## Work instruction
With every picture left out, give the data below back exactly.

## Data records
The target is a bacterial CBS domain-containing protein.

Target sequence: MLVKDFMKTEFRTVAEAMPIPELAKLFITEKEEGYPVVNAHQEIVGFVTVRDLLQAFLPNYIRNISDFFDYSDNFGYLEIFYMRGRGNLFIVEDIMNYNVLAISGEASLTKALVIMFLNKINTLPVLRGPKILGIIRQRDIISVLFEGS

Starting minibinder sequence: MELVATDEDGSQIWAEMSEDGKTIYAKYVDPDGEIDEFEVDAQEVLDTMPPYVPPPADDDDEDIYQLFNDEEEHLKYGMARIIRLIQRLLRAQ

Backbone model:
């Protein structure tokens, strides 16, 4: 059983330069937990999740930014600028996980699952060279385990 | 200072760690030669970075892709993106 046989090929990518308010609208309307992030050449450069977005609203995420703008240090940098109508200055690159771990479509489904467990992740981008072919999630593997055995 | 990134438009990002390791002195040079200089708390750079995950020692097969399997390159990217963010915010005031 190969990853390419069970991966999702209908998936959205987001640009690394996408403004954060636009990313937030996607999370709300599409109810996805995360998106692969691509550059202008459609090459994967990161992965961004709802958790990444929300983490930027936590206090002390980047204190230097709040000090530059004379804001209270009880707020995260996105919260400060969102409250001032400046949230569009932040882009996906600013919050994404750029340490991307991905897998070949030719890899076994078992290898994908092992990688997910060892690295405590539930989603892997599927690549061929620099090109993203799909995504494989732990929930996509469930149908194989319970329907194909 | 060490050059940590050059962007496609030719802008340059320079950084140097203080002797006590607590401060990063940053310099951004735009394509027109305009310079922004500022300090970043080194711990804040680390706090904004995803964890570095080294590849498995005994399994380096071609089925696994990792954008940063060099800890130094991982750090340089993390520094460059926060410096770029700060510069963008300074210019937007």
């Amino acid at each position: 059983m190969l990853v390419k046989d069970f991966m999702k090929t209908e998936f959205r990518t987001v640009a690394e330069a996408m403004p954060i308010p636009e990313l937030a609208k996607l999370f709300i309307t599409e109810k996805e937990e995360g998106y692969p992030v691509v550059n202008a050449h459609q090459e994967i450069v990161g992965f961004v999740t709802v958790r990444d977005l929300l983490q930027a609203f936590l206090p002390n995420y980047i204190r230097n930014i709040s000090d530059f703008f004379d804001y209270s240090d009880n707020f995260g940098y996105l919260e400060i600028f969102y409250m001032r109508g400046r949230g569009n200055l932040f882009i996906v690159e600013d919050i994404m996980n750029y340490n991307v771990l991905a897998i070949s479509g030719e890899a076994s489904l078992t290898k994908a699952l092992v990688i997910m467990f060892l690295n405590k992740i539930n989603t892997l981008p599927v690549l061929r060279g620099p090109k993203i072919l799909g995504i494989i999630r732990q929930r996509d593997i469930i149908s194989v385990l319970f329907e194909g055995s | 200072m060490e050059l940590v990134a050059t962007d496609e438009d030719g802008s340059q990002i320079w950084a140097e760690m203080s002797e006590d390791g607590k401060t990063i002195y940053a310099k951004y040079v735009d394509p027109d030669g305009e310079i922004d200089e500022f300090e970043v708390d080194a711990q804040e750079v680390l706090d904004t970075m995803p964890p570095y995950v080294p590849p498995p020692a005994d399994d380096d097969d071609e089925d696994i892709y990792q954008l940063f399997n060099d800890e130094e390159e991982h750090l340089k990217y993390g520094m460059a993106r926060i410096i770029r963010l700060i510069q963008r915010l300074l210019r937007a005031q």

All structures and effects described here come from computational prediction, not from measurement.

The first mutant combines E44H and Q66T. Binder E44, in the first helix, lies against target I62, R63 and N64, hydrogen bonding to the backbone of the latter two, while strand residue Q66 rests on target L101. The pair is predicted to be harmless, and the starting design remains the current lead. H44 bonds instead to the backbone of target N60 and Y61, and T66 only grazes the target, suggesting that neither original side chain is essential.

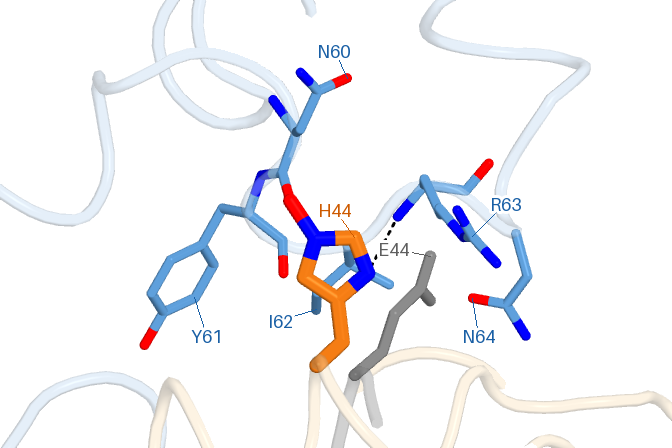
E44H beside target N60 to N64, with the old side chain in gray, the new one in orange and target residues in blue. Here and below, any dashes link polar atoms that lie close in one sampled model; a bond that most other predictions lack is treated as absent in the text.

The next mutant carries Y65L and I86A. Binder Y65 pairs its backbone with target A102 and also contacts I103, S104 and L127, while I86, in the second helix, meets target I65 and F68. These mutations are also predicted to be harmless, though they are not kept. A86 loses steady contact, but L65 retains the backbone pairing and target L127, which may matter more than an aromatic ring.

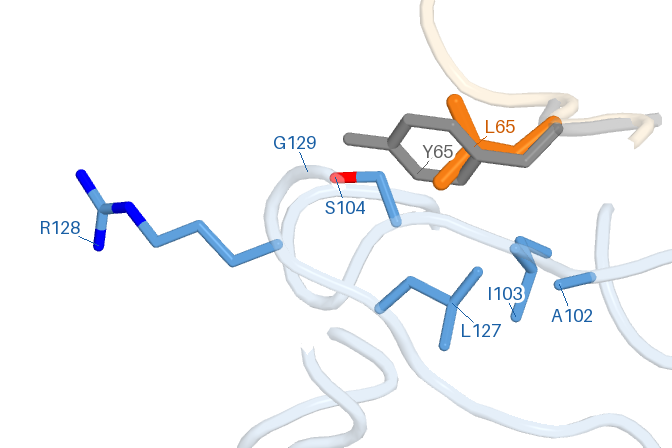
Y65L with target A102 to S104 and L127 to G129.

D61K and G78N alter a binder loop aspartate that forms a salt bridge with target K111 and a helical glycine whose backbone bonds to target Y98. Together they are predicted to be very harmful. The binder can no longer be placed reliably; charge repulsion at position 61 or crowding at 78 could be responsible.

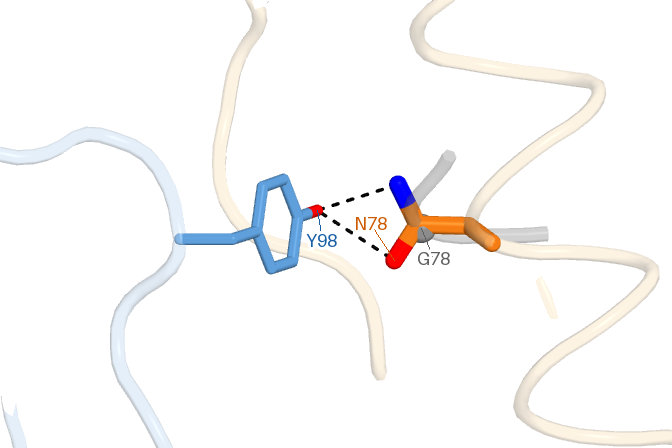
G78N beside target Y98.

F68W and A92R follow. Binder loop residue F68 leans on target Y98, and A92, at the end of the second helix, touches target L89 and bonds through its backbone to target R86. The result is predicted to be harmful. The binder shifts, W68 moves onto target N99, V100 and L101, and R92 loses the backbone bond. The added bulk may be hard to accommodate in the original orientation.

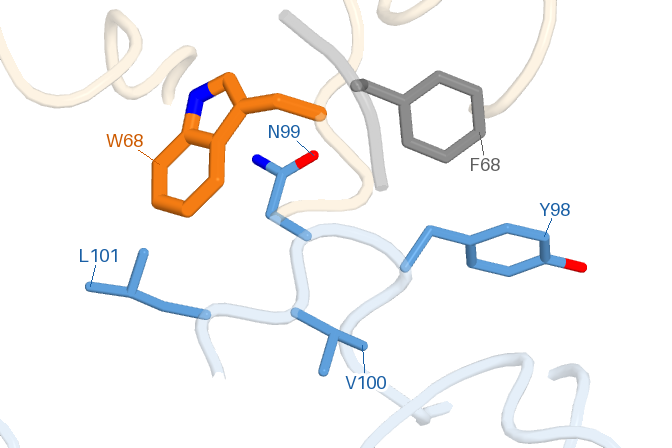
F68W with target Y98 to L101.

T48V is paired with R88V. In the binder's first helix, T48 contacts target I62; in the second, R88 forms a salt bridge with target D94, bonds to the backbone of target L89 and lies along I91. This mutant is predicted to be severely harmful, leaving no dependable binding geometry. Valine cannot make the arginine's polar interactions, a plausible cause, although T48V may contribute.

## Expected output
The target is a bacterial CBS domain-containing protein.

Target sequence: MLVKDFMKTEFRTVAEAMPIPELAKLFITEKEEGYPVVNAHQEIVGFVTVRDLLQAFLPNYIRNISDFFDYSDNFGYLEIFYMRGRGNLFIVEDIMNYNVLAISGEASLTKALVIMFLNKINTLPVLRGPKILGIIRQRDIISVLFEGS

Starting minibinder sequence: MELVATDEDGSQIWAEMSEDGKTIYAKYVDPDGEIDEFEVDAQEVLDTMPPYVPPPADDDDEDIYQLFNDEEEHLKYGMARIIRLIQRLLRAQ

Backbone model:
């Protein structure tokens, strides 16, 4: 059983330069937990999740930014600028996980699952060279385990 | 200072760690030669970075892709993106 046989090929990518308010609208309307992030050449450069977005609203995420703008240090940098109508200055690159771990479509489904467990992740981008072919999630593997055995 | 990134438009990002390791002195040079200089708390750079995950020692097969399997390159990217963010915010005031 190969990853390419069970991966999702209908998936959205987001640009690394996408403004954060636009990313937030996607999370709300599409109810996805995360998106692969691509550059202008459609090459994967990161992965961004709802958790990444929300983490930027936590206090002390980047204190230097709040000090530059004379804001209270009880707020995260996105919260400060969102409250001032400046949230569009932040882009996906600013919050994404750029340490991307991905897998070949030719890899076994078992290898994908092992990688997910060892690295405590539930989603892997599927690549061929620099090109993203799909995504494989732990929930996509469930149908194989319970329907194909 | 060490050059940590050059962007496609030719802008340059320079950084140097203080002797006590607590401060990063940053310099951004735009394509027109305009310079922004500022300090970043080194711990804040680390706090904004995803964890570095080294590849498995005994399994380096071609089925696994990792954008940063060099800890130094991982750090340089993390520094460059926060410096770029700060510069963008300074210019937007």
């Amino acid at each position: 059983m190969l990853v390419k046989d069970f991966m999702k090929t209908e998936f959205r990518t987001v640009a690394e330069a996408m403004p954060i308010p636009e990313l937030a609208k996607l999370f709300i309307t599409e109810k996805e937990e995360g998106y692969p992030v691509v550059n202008a050449h459609q090459e994967i450069v990161g992965f961004v999740t709802v958790r990444d977005l929300l983490q930027a609203f936590l206090p002390n995420y980047i204190r230097n930014i709040s000090d530059f703008f004379d804001y209270s240090d009880n707020f995260g940098y996105l919260e400060i600028f969102y409250m001032r109508g400046r949230g569009n200055l932040f882009i996906v690159e600013d919050i994404m996980n750029y340490n991307v771990l991905a897998i070949s479509g030719e890899a076994s489904l078992t290898k994908a699952l092992v990688i997910m467990f060892l690295n405590k992740i539930n989603t892997l981008p599927v690549l061929r060279g620099p090109k993203i072919l799909g995504i494989i999630r732990q929930r996509d593997i469930i149908s194989v385990l319970f329907e194909g055995s | 200072m060490e050059l940590v990134a050059t962007d496609e438009d030719g802008s340059q990002i320079w950084a140097e760690m203080s002797e006590d390791g607590k401060t990063i002195y940053a310099k951004y040079v735009d394509p027109d030669g305009e310079i922004d200089e500022f300090e970043v708390d080194a711990q804040e750079v680390l706090d904004t970075m995803p964890p570095y995950v080294p590849p498995p020692a005994d399994d380096d097969d071609e089925d696994i892709y990792q954008l940063f399997n060099d800890e130094e390159e991982h750090l340089k990217y993390g520094m460059a993106r926060i410096i770029r963010l700060i510069q963008r915010l300074l210019r937007a005031q």

All structures and effects described here come from computational prediction, not from measurement.

The first mutant combines E44H and Q66T. Binder E44, in the first helix, lies against target I62, R63 and N64, hydrogen bonding to the backbone of the latter two, while strand residue Q66 rests on target L101. The pair is predicted to be harmless, and the starting design remains the current lead. H44 bonds instead to the backbone of target N60 and Y61, and T66 only grazes the target, suggesting that neither original side chain is essential.

E44H beside target N60 to N64, with the old side chain in gray, the new one in orange and target residues in blue. Here and below, any dashes link polar atoms that lie close in one sampled model; a bond that most other predictions lack is treated as absent in the text.

The next mutant carries Y65L and I86A. Binder Y65 pairs its backbone with target A102 and also contacts I103, S104 and L127, while I86, in the second helix, meets target I65 and F68. These mutations are also predicted to be harmless, though they are not kept. A86 loses steady contact, but L65 retains the backbone pairing and target L127, which may matter more than an aromatic ring.

Y65L with target A102 to S104 and L127 to G129.

D61K and G78N alter a binder loop aspartate that forms a salt bridge with target K111 and a helical glycine whose backbone bonds to target Y98. Together they are predicted to be very harmful. The binder can no longer be placed reliably; charge repulsion at position 61 or crowding at 78 could be responsible.

G78N beside target Y98.

F68W and A92R follow. Binder loop residue F68 leans on target Y98, and A92, at the end of the second helix, touches target L89 and bonds through its backbone to target R86. The result is predicted to be harmful. The binder shifts, W68 moves onto target N99, V100 and L101, and R92 loses the backbone bond. The added bulk may be hard to accommodate in the original orientation.

F68W with target Y98 to L101.

T48V is paired with R88V. In the binder's first helix, T48 contacts target I62; in the second, R88 forms a salt bridge with target D94, bonds to the backbone of target L89 and lies along I91. This mutant is predicted to be severely harmful, leaving no dependable binding geometry. Valine cannot make the arginine's polar interactions, a plausible cause, although T48V may contribute.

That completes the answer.